Although the Bill’s 55 clauses and seven schedules cover a variety of topics, with everything from drones—a particular hot button for the Minister, and indeed for my line manager—to powers of commanding officers, the Bill mainly encompasses four principal areas: reserves in clauses 31 to 37; defence housing and other property in a lengthy clause 3; the armed forces covenant in an equally lengthy clause 2; and potential changes to the service justice system, which is covered in several clauses, but principally clauses 5 to 16 and 20 to 26. I should like to say a little about each of those areas in turn.
Before I do, though, I place on the record that in this debate on the Armed Forces Bill—a very important piece of legislation regarding the future and welfare of His Majesty’s armed forces—not a single Reform MP has been present in the Chamber, let alone made a speech. If these people want to wrap themselves in the flag, they should at least take the trouble to turn up to support those who actually defend it, both in this country and around the globe. Reform Members have been too busy today spreading misinformation about my party’s attitude to Northern Ireland veterans—another reason, I suspect, that they did not want to come into the Chamber and face the music.
The shadow Minister will remember that one of the first things I did on leaving the Army in 2013 was to write a policy paper for Policy Exchange titled “The Fog of Law” on lawfare—that legal intervention on the battlefield that causes confusion and leads so many down a terrible path, of which Northern Ireland is one example, although there are many others. He will remember that our party has been on this for years, trying to clear the obstacles that have been created by various different constructs such as the Human Rights Act 1998 and the European convention on human rights. I am sure he will now be one of the champions, along with the Leader of the Opposition, on finding a proper solution to answer that. Will he agree that this is how real government is done—by doing the hard work over many years to find the real answers that apply, and not simply by shouting at others?

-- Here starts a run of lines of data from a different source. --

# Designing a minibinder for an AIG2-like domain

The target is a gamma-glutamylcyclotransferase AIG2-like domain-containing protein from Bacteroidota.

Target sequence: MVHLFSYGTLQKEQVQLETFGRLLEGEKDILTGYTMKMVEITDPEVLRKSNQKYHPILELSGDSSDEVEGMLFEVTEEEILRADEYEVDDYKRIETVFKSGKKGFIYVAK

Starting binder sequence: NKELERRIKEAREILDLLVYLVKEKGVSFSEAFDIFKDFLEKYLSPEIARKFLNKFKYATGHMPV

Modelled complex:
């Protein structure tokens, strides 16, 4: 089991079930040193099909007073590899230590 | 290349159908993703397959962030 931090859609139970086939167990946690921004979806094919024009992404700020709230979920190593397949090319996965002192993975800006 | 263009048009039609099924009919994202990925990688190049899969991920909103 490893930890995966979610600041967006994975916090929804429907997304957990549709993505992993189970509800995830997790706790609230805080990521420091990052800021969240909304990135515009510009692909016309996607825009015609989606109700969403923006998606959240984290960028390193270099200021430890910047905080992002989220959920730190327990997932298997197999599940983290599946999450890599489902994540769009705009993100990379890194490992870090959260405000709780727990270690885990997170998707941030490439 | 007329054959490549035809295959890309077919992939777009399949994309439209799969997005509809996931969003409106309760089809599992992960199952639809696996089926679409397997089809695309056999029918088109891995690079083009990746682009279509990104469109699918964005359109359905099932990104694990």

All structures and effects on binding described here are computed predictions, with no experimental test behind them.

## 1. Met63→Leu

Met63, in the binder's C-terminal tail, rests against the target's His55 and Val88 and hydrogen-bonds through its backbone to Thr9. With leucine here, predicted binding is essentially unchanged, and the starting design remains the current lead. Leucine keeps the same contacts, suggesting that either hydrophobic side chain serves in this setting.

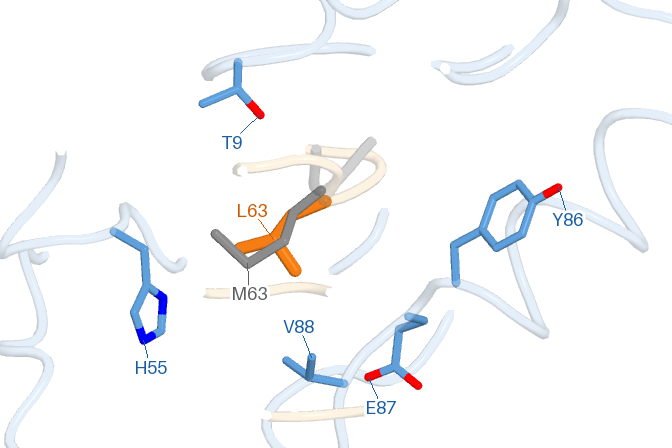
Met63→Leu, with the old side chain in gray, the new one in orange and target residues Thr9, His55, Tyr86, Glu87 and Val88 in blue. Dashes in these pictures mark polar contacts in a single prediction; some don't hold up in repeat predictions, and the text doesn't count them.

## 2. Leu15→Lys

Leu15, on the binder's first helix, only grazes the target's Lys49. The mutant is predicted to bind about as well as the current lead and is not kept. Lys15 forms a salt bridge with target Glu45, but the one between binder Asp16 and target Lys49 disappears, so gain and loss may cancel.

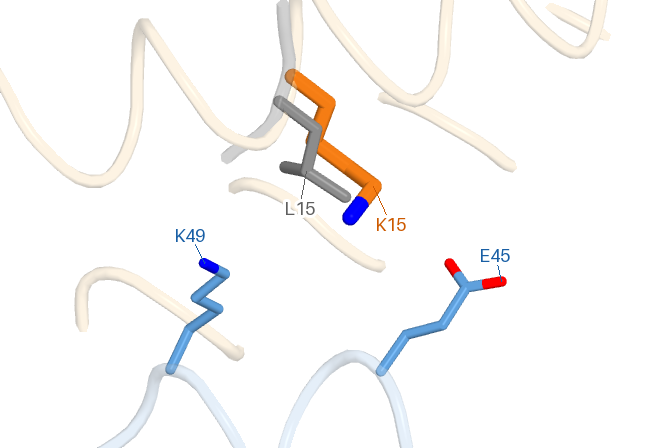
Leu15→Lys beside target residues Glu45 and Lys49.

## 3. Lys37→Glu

My right hon. Friend is right. There is an old saying in politics that the world is run by those who turn up. Well, Reform did not turn up.
On the reserves, I should first declare an interest. I served as a Territorial Army infantry officer in the 1980s in the 5th Battalion of the Royal Anglian Regiment, a NATO-roled battalion that formed part of the 49th Infantry Brigade, which in turn was part of the 2nd Infantry Division, whose core mission was essentially to reinforce what was then the British Army of the Rhine, or BAOR, in the event of world war three. Including service in the Officers’ Training Corps prior to joining 5 Royal Anglian, I did some seven years in total. I was on Exercise Lionheart in 1984 as an officer cadet and also exercised in Cyprus and West Berlin as a junior officer.
Nevertheless, I was at no time deployed on active service and so, unlike the Minister, I have no medals at all, because I never did anything that merited one. Despite that, I am still proud to carry the late Queen’s Commission, and I like to believe that had the balloon gone up, our battalion would have done our best to defend the bridge over the Leine river, which was our wartime task.